> TASK OBJECTIVE
A stretch of the entries below is to be set down exactly, running from the line with "I to L at position 113, with" through the line with "Student: What is", both included, and no other line.

Collection entries
**********

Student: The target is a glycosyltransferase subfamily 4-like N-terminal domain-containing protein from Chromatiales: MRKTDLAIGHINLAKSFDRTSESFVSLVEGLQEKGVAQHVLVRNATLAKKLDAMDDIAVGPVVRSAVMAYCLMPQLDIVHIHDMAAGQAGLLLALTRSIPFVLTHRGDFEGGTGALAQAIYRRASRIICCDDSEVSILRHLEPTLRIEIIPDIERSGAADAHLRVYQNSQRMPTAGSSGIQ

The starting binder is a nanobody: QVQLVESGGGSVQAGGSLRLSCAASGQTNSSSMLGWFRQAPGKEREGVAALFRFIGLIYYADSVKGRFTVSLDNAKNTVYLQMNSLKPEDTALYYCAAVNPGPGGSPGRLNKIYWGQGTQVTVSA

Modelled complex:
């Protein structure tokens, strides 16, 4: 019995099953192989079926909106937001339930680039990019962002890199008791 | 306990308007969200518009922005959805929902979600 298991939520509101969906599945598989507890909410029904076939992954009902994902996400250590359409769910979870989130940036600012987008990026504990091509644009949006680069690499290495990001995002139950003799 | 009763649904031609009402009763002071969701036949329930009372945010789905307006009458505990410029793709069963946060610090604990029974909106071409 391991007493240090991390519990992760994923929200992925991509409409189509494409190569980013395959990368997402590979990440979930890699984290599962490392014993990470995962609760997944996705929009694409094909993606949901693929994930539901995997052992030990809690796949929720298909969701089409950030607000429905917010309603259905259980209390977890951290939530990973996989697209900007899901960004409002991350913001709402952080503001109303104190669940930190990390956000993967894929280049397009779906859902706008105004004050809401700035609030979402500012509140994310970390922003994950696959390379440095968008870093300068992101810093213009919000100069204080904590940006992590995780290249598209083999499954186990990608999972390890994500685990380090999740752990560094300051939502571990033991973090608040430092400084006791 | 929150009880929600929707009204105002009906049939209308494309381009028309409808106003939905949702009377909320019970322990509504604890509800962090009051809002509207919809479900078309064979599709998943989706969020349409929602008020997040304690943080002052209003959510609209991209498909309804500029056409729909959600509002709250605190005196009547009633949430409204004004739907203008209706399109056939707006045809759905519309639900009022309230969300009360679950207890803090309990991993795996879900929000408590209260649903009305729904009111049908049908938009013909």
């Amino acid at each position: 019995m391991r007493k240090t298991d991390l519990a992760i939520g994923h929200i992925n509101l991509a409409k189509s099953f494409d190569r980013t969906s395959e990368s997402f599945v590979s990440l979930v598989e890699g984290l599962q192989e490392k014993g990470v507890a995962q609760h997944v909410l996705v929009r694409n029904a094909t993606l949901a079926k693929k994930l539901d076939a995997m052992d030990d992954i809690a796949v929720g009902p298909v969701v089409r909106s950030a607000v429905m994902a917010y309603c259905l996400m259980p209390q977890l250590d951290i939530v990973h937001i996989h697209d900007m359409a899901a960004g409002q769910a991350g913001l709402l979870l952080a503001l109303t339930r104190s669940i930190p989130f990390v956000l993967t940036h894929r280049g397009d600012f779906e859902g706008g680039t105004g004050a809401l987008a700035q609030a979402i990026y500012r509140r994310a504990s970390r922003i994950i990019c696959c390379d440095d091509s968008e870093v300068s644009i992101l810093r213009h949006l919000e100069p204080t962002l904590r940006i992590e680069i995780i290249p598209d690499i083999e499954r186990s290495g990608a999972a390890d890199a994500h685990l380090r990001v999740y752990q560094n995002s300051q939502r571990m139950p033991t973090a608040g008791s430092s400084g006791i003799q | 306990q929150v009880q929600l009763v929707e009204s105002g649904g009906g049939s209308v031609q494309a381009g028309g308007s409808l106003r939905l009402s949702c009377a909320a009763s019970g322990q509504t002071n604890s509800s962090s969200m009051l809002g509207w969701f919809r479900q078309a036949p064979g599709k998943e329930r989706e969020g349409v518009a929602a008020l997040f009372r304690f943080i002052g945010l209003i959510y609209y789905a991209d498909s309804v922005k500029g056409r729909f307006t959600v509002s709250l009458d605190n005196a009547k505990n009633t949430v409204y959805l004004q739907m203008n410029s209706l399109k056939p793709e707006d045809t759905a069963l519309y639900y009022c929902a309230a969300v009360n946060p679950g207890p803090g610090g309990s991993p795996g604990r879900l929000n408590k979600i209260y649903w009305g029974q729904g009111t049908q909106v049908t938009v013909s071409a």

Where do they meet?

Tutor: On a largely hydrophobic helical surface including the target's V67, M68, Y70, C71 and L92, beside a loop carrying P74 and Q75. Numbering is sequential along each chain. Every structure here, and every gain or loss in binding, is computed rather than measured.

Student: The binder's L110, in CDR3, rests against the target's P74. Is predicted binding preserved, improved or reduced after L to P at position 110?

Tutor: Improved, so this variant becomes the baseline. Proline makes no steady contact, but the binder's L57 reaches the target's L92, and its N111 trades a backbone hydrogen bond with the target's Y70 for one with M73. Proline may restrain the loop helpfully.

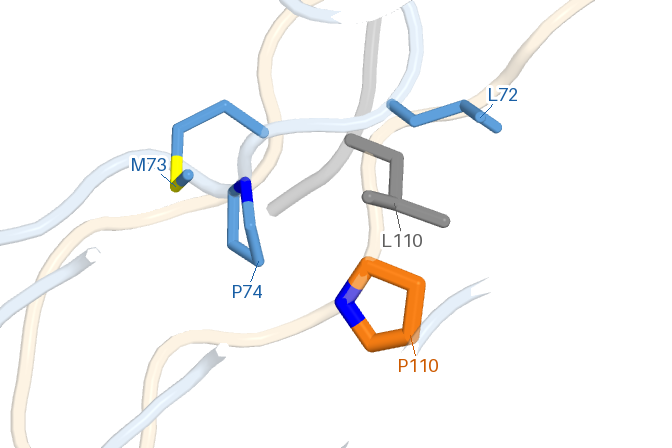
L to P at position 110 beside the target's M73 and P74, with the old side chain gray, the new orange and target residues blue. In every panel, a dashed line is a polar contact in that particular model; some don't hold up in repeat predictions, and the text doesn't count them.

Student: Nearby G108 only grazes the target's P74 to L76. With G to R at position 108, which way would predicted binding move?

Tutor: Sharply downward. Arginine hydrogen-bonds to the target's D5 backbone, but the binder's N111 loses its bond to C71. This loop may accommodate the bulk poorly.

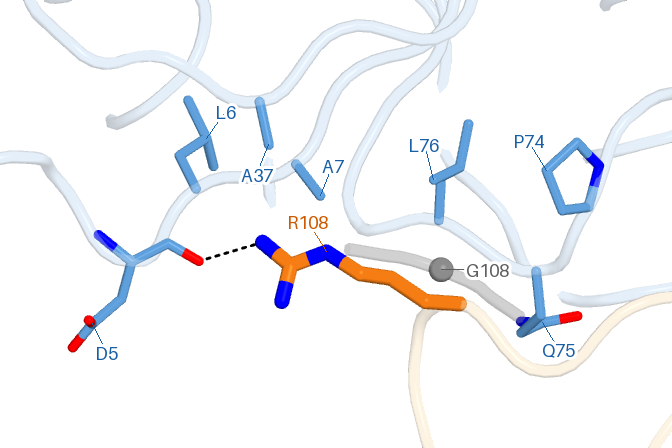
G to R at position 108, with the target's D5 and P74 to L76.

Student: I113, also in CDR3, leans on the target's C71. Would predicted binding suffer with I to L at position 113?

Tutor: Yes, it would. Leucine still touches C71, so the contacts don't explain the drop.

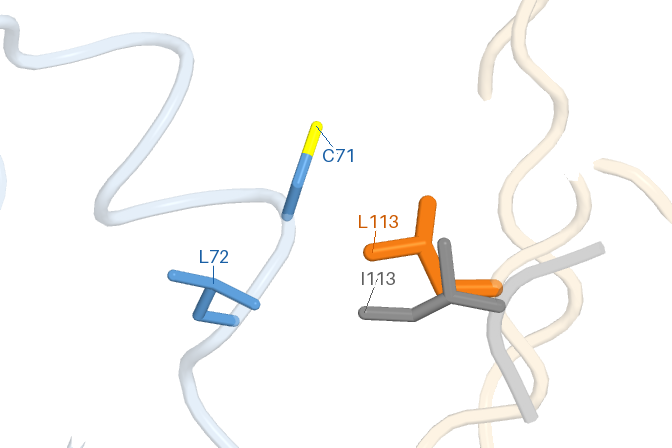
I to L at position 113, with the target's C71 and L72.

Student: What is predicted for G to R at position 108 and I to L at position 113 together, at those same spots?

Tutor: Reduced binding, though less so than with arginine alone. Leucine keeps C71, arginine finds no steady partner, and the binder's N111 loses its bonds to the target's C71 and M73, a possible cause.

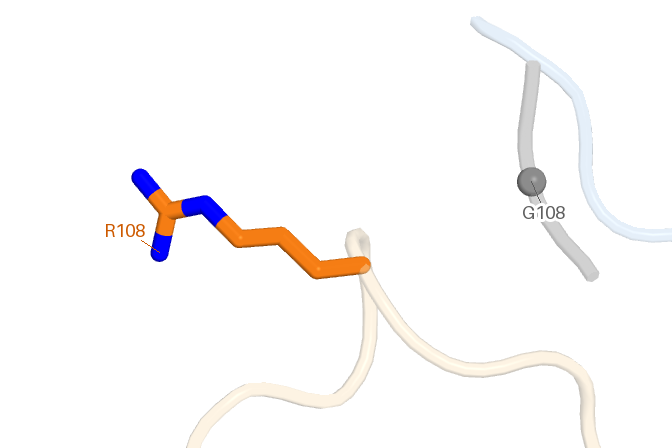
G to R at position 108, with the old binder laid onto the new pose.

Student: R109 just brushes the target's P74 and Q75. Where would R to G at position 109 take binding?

**********

> ANSWER TO THIS PROBLEM
I to L at position 113, with the target's C71 and L72.

Student: What is predicted for G to R at position 108 and I to L at position 113 together, at those same spots?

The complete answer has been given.